(Dataset records)

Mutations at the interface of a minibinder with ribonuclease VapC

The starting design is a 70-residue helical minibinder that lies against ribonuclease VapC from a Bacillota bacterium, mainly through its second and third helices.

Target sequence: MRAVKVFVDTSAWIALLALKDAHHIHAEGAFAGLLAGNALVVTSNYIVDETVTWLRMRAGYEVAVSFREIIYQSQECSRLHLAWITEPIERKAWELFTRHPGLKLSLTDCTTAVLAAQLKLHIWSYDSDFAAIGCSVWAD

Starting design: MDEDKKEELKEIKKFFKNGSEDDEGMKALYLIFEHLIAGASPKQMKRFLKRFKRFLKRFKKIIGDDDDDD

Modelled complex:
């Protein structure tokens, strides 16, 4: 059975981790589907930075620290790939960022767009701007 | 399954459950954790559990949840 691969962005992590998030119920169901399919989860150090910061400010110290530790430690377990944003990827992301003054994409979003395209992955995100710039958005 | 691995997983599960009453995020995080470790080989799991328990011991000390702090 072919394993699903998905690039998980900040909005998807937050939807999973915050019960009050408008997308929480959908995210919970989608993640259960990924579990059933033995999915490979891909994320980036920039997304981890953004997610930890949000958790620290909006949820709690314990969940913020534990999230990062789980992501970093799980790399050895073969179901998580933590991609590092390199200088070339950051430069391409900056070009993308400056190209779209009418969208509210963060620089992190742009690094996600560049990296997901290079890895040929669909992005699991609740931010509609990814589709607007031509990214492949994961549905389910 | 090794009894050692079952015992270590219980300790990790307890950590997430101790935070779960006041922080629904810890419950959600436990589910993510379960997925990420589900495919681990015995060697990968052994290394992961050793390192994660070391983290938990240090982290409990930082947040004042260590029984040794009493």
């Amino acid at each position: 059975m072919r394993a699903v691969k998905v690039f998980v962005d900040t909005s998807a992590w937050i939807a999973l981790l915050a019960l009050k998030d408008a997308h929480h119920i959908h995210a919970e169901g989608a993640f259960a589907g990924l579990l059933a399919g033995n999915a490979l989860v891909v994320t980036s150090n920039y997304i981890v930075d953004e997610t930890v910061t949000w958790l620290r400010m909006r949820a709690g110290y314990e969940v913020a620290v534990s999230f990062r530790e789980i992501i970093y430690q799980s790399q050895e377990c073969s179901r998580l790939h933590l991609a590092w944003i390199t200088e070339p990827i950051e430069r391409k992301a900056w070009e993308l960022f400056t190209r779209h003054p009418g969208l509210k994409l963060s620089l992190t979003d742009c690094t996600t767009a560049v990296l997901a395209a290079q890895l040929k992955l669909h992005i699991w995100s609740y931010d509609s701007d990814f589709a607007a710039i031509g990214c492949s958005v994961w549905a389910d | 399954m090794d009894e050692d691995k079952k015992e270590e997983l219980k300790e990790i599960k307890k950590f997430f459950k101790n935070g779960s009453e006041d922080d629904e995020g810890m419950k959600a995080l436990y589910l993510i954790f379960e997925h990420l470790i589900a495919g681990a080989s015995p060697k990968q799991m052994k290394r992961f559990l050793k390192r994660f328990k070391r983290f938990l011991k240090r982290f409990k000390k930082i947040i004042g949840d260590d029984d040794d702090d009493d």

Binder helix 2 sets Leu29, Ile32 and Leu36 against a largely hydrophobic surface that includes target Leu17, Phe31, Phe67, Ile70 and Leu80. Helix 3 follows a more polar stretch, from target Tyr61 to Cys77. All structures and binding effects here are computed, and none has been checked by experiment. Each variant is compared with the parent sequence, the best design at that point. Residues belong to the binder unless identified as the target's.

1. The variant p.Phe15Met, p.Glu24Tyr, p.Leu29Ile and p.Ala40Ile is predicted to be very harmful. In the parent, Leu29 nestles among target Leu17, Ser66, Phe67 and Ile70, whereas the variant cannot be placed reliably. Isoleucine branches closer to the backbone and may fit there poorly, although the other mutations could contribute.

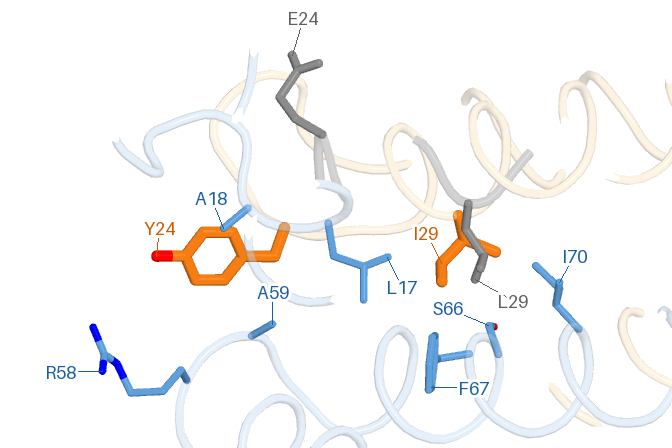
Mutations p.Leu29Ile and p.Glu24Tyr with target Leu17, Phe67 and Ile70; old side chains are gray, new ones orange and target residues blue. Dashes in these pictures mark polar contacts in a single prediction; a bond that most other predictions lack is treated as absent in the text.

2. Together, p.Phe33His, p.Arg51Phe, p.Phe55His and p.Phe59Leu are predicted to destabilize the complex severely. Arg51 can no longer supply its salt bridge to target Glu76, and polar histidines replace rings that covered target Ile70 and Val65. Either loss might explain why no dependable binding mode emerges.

(End Dataset records)
(Dataset records)

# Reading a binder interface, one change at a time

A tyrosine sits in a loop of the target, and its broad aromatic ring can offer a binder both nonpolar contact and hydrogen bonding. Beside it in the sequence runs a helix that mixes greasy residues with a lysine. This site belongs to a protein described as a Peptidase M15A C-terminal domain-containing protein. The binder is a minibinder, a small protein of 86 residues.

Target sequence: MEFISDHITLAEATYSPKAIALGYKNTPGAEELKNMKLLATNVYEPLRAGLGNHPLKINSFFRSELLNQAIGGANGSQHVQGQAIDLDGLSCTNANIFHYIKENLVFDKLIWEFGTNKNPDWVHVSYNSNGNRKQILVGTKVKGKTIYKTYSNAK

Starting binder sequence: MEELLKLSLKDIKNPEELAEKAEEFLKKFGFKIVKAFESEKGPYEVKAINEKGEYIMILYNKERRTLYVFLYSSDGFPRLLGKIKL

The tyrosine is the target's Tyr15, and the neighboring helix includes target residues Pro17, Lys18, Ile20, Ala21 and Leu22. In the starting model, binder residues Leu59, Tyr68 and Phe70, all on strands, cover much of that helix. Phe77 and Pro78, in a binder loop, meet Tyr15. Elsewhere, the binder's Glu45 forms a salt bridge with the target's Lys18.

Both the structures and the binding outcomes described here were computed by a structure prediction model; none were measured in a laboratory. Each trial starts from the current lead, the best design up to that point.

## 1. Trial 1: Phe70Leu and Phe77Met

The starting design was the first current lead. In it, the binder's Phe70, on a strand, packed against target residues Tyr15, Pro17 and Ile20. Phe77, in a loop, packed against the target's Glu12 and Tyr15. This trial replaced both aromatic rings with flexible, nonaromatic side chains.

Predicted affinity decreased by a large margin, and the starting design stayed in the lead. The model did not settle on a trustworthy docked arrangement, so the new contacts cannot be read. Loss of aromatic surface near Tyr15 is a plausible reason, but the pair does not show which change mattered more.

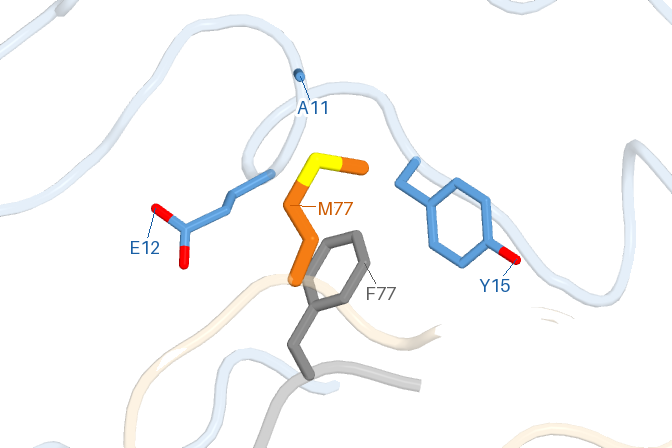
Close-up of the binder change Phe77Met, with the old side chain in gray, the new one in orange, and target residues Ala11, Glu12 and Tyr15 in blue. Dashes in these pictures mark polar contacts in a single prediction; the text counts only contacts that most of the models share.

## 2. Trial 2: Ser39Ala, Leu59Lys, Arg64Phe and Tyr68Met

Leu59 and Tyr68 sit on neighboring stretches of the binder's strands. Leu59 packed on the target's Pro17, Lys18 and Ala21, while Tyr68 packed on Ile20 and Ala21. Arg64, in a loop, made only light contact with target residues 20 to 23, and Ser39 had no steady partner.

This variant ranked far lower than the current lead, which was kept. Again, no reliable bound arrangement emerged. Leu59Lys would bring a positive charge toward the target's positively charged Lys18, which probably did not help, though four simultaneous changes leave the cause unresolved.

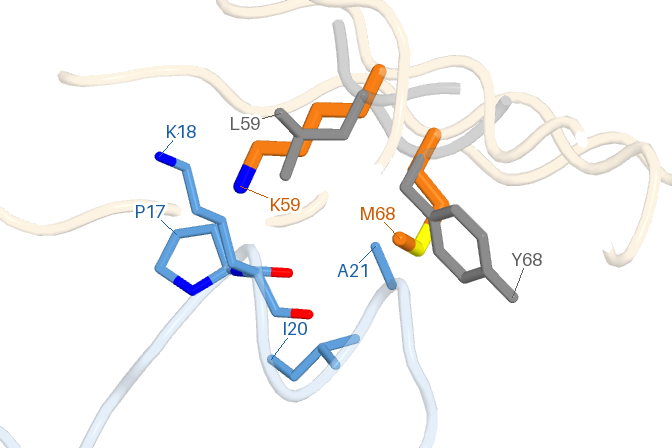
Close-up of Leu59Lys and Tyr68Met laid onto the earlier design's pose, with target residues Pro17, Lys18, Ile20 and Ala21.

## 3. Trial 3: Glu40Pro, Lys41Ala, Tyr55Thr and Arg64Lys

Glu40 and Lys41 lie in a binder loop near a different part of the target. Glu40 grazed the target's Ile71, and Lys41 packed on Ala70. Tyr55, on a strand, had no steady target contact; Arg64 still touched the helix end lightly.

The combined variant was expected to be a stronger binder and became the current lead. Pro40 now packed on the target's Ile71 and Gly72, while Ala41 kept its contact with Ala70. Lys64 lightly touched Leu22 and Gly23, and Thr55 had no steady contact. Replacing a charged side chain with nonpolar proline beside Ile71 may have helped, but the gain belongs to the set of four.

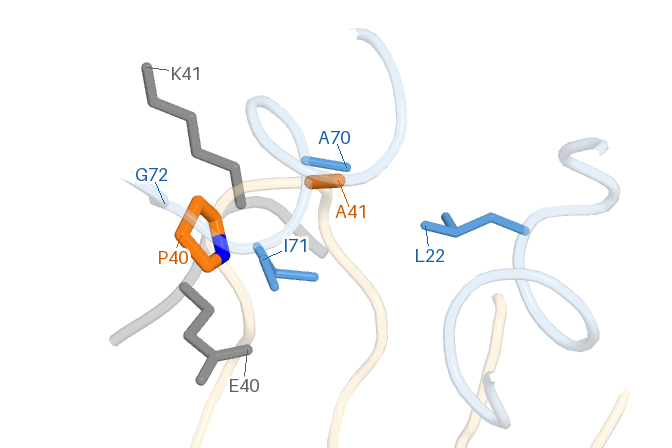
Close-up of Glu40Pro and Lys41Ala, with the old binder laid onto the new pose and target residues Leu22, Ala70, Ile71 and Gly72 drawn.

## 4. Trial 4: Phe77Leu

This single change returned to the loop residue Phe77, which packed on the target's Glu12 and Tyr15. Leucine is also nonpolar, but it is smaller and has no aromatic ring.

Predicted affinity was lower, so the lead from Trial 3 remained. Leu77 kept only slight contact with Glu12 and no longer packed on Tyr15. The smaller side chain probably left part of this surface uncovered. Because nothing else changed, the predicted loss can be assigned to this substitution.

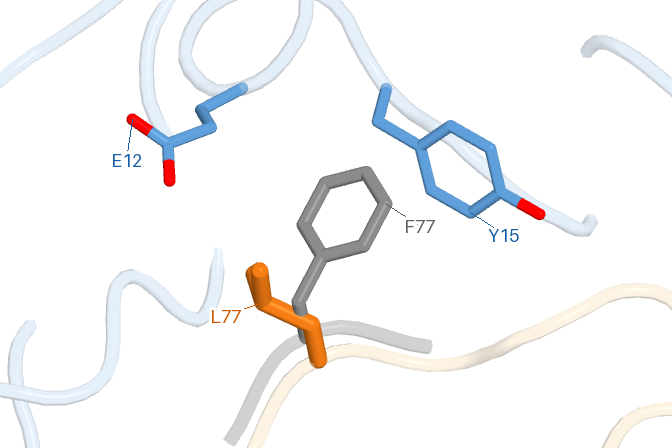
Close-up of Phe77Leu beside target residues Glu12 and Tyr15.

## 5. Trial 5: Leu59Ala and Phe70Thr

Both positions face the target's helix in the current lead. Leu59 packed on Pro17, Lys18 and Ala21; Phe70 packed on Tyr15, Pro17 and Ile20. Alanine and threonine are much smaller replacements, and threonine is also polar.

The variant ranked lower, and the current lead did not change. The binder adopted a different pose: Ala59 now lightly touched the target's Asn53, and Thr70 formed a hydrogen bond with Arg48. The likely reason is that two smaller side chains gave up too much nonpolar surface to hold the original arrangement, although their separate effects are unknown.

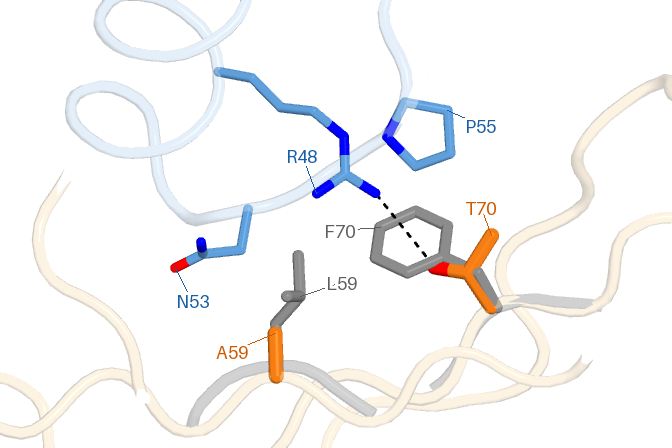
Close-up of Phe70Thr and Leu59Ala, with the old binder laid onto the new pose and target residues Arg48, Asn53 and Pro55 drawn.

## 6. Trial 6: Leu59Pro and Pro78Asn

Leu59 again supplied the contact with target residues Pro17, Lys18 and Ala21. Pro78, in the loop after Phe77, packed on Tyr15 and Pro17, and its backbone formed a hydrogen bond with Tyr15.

(End Dataset records)

• **Activity**
Once you have counted the lines of the records holding the string "complex", state that number with no other words.

• **Worked solution**
2